As the search continues for SMA treatments and a cure, MDA is working to help those living with the disease today

Article Highlights:
  • A clinical neuromuscular disease registry, newborn screening for SMA and a family-friendly medical information guide are three areas of focus in MDA’s efforts to improve survival and quality of life for people with SMA.
  • This article is part of a special Quest feature, which includes three additional stories: SMA: Full Speed Ahead, Raising the Voice of the SMA Community and SMA: Personal Stories.
by Amy Madsen on August 29, 2013 - 10:37am

MDA is working to improve life span and quality of life for people with spinal muscular atrophy (SMA). Those efforts include the creation of the MDA clinical neuromuscular disease registry, promotion of newborn screening for SMA and publication of a family friendly version of SMA standard of care guidelines.

MDA clinical neuromuscular disease registry

In early 2013, MDA launched its clinical neuromuscular disease registry, which initially is covering ALS (amyotrophic lateral sclerosis), Duchenne muscular dystrophy and SMA. (Eventually, the registry will be expanded to include other diseases under MDA’s umbrella.)

A registry is a database of information — typically about individuals diagnosed with a specific disease or condition — that enables tracking or measuring of any number of health-related or quality-of-life outcomes. By analyzing registry data, health care treatment — and in turn, health outcomes — can be improved. For example, longevity in people with cystic fibrosis increased by almost 33 percent between 1986 and 2010 with the help of information gleaned from the cystic fibrosis registry.

MDA’s clinician-entered registry (in which information is uploaded by the physician or other clinic team member) is expected to result in a better understanding of the interventions provided at each MDA clinic and how those interventions are connected to health outcomes for people with neuromuscular disease. Ultimately, MDA hopes to use the data collected by the registry to significantly improve survival and quality of life for those with neuromuscular disease, and to help advance clinical trials in these diseases.
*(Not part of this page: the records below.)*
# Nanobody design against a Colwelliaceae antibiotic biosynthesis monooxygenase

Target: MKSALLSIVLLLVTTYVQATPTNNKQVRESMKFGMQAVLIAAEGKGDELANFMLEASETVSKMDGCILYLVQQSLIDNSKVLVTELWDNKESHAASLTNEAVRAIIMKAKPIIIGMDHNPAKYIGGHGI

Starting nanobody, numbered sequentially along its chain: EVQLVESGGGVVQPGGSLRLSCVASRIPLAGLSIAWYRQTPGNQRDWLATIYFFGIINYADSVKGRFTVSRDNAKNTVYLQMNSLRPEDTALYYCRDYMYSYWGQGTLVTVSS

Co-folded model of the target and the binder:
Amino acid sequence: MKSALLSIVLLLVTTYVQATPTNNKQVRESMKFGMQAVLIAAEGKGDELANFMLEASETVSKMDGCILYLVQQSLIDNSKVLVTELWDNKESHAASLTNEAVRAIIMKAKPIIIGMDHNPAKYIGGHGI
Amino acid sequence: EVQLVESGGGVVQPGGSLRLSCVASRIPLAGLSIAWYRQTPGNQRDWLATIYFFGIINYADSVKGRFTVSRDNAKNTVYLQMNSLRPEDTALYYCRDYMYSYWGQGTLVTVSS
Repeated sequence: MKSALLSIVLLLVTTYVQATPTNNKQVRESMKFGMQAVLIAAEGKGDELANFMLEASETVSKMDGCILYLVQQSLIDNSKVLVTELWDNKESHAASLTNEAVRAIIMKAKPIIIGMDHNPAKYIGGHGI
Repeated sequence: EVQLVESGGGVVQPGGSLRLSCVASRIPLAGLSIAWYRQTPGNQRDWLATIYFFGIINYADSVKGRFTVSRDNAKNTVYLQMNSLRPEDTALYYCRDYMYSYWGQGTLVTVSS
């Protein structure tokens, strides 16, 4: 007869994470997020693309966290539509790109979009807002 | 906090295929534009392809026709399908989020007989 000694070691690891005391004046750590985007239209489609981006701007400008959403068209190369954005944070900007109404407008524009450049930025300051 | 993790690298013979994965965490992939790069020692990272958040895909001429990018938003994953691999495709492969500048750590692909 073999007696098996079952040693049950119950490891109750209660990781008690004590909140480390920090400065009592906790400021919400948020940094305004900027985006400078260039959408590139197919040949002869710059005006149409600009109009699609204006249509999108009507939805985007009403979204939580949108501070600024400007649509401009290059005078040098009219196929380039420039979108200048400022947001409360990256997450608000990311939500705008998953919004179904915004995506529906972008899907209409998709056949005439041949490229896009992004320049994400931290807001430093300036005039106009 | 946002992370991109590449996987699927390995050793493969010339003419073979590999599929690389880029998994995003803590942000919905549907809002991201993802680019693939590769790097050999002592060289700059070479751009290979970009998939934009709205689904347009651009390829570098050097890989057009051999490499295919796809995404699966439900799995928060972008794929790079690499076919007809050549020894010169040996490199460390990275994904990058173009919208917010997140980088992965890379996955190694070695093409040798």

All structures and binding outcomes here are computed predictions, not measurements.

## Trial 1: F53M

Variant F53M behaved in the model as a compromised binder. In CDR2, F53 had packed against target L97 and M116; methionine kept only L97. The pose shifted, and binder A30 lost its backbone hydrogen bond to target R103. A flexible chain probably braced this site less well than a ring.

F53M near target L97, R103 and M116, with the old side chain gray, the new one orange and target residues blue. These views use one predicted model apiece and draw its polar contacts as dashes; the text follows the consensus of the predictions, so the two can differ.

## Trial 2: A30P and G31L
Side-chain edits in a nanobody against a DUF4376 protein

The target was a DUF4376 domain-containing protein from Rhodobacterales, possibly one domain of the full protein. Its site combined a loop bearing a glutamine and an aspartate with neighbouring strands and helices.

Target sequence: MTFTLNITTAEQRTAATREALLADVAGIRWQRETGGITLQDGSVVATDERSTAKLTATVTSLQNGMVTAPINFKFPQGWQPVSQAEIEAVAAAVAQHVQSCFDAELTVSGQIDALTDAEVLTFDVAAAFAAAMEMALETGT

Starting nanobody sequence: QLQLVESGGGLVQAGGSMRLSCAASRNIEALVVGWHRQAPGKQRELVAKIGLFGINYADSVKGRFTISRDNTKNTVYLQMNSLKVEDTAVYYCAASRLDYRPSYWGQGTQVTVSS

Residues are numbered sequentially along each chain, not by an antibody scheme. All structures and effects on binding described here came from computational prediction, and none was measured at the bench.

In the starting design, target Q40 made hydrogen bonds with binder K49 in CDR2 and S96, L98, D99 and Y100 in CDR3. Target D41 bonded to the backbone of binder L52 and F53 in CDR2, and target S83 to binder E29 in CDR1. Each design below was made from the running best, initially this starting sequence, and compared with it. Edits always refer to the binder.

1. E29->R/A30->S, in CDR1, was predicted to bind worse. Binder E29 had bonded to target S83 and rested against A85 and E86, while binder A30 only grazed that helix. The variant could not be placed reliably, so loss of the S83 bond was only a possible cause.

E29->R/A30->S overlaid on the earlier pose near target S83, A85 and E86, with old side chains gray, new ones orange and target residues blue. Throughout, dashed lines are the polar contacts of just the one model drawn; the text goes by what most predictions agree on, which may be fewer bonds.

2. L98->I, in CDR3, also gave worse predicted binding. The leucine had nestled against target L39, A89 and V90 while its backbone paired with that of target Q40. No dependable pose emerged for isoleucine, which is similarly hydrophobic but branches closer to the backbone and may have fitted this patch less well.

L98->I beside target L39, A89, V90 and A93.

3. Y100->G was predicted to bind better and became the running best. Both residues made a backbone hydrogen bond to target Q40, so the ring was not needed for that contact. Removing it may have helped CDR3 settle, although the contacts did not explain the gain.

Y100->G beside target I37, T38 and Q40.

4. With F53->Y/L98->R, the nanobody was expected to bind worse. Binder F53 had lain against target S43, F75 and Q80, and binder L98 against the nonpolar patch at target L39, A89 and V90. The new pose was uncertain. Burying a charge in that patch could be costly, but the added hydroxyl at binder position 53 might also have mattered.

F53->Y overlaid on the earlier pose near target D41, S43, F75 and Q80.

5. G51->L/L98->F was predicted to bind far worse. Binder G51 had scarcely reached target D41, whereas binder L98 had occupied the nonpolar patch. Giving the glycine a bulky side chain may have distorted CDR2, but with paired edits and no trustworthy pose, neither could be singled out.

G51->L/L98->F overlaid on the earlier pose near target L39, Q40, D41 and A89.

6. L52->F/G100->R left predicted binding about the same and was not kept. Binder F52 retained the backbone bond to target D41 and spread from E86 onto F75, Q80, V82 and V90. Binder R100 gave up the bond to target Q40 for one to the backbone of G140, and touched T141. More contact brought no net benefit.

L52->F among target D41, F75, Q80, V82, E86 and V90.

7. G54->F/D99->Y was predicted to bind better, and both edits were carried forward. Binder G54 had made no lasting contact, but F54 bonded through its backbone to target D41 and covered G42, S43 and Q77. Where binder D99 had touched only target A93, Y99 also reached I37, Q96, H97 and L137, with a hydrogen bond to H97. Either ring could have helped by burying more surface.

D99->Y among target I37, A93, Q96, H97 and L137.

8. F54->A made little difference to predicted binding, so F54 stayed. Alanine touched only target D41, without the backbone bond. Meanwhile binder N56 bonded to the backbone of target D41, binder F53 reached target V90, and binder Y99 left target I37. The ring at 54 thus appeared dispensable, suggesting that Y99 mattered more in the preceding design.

SMA, ALS and DMD were chosen to be the initial diseases included in the MDA registry because there currently are a number of experimental therapies in development to address them, and because government-funded working groups have identified and standardized the information that is important to collect in clinical trials for these three diseases. In addition, there are formal “standards of care” for individuals with these diseases.

SMA standards of care

The Patient Advisory Group of the International Coordinating Committee for SMA Clinical Trials (which includes MDA, Families of SMA, Fight SMA and the SMA Foundation) in 2009 published a family friendly version of a consensus statement on care originally designed for physicians and published in August 2007 in the Journal of Child Neurology.

The family guide for SMA contains practical medical information that can be used as the basis for discussions with family doctors and health care teams.

Topics include confirming the diagnosis of SMA; managing breathing; managing eating and nutrition; managing movement and daily activities; and preparing for illness.

SMA newborn screening efforts

Evidence suggests that treatment administered in the earliest stages of the disease may lead to the best outcomes in SMA, highlighting the need for early and definitive diagnosis.

MDA is working to ensure that newborn screening for SMA can be implemented as soon as possible after an effective SMA treatment is approved. Newborn screening refers to the standard practice of screening all babies born within U.S. hospitals for certain diseases that can be detected at birth through a blood test.

MDA worked closely with policymakers to create House bill 1281 — the Newborn Screening Saves Lives Reauthorization Act — which reauthorizes critical federal programs that provide assistance to states to improve and expand their newborn screening programs. The act also reauthorizes the Discretionary Advisory Committee on Heritable Disorders in Newborns and Children, a group that creates and maintains a list of recommendations on newborn screening and which conditions should be included.